“小?十八岁小吗?那我现在够大了吧?可我还是无法释怀,我是真的恨他,我不是说着玩的。

        “我说放到现在我不会和他闹得那么僵,那只是因为我知道自己不会回到过去,所以说说而已。”

        谢松亭在沙发上平躺下去。

        “但要是真重生了,我还是会生气,还会把那张他没写导数题的答题卡砸他脸上。我没上过兴趣班,没有爱好,除了学习成绩什么都没有,他简直踩着我的脸和我说他不是故意的。”

        理解归理解,生气归生气。

        谢松亭看着天花板,把烟在自己胸口按灭。

        火光被压碎,把黑色风衣的衣领烫出一个不明显的斑。

        “我还喜欢他,我都搞不明白为什么我喜欢他,感觉这辈子都走不出来了。
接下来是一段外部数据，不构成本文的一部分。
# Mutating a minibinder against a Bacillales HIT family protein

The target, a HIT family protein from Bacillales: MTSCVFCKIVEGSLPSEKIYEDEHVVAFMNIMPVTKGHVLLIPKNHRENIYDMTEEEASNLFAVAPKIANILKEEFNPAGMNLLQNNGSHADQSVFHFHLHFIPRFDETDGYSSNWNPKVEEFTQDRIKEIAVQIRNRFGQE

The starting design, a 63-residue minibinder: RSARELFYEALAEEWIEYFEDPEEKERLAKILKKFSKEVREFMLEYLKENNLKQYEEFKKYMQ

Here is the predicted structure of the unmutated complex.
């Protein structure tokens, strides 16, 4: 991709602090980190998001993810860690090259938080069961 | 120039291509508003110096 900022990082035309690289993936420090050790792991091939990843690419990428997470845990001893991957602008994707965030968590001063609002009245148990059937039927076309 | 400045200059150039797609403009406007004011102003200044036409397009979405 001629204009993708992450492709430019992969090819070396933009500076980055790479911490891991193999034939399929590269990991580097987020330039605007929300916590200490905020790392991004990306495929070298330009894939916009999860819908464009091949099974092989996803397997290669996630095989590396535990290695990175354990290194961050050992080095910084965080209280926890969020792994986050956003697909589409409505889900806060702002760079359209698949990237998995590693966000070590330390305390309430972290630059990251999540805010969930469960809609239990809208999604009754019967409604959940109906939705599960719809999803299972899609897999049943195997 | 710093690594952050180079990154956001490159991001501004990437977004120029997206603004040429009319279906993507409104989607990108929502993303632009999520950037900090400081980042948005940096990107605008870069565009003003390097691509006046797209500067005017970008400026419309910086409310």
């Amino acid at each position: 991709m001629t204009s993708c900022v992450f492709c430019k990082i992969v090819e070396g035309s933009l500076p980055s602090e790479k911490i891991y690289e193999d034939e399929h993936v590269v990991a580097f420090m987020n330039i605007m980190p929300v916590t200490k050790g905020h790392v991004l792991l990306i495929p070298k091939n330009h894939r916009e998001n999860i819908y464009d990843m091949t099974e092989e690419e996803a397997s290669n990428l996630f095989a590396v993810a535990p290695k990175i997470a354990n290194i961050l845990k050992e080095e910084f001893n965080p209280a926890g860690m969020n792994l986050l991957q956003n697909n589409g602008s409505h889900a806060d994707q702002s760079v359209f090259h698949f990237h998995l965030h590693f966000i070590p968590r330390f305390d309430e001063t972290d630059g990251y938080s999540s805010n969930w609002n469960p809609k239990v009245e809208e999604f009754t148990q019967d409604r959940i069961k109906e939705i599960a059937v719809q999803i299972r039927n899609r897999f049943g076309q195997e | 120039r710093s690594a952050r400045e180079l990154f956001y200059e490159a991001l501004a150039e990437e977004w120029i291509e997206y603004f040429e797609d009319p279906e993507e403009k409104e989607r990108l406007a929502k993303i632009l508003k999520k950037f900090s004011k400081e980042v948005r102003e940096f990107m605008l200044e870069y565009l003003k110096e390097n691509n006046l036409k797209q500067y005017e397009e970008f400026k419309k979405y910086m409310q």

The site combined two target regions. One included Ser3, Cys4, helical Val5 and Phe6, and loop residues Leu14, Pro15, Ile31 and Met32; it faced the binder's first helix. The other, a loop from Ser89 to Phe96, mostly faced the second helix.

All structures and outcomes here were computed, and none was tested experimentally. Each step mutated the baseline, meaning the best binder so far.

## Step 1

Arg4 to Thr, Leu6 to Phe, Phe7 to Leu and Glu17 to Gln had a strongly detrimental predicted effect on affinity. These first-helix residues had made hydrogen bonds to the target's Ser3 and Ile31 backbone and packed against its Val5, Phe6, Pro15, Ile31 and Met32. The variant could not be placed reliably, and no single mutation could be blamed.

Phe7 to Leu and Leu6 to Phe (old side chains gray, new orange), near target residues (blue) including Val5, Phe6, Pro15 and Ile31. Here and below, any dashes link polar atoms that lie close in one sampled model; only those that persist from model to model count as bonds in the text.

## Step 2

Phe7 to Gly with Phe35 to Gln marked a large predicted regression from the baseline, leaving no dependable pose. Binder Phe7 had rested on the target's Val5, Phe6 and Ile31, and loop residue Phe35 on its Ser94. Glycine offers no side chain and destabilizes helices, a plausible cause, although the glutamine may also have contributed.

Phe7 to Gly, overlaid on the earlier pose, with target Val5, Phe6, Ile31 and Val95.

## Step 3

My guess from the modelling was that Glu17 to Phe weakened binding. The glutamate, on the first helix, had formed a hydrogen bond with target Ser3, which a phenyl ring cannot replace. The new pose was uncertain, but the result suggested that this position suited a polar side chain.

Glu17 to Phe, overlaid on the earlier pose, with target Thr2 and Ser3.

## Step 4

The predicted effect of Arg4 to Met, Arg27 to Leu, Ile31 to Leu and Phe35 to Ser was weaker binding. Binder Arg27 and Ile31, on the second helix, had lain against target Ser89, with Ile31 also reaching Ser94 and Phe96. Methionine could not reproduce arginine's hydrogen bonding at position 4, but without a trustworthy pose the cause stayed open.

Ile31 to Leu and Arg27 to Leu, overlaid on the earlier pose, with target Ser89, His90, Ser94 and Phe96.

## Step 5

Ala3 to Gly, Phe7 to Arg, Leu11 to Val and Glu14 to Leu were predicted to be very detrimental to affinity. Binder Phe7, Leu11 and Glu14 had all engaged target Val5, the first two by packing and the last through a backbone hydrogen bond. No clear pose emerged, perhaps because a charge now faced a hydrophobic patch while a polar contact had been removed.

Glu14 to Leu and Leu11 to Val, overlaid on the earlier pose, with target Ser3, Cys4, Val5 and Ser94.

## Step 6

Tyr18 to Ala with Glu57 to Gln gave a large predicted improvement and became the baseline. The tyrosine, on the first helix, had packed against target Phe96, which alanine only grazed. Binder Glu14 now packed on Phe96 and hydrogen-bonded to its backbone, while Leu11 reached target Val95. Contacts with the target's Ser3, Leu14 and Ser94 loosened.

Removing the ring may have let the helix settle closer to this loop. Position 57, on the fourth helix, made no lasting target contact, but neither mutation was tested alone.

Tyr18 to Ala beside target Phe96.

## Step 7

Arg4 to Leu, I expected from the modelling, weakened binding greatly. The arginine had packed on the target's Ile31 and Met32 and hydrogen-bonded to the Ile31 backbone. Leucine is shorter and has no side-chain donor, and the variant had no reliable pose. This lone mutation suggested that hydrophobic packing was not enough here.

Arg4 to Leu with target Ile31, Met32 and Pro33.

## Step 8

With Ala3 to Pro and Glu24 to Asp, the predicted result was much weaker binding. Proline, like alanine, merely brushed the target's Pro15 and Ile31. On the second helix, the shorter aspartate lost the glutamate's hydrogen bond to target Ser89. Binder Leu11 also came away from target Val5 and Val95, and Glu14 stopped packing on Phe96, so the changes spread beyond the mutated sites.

我花了九年接受这个事实,才好不容易活成这个混不吝的样子。

        “毕老师,我看得出你真心对我好,好像很希望我改变,我提前给你打个预防针,你是要我完全推翻那么多年我建立起的我自己。

        “我告诉你,很难,基本行不通,我把自己变成现在这样,接受不了自己倒退的可能性,你不如让我去死。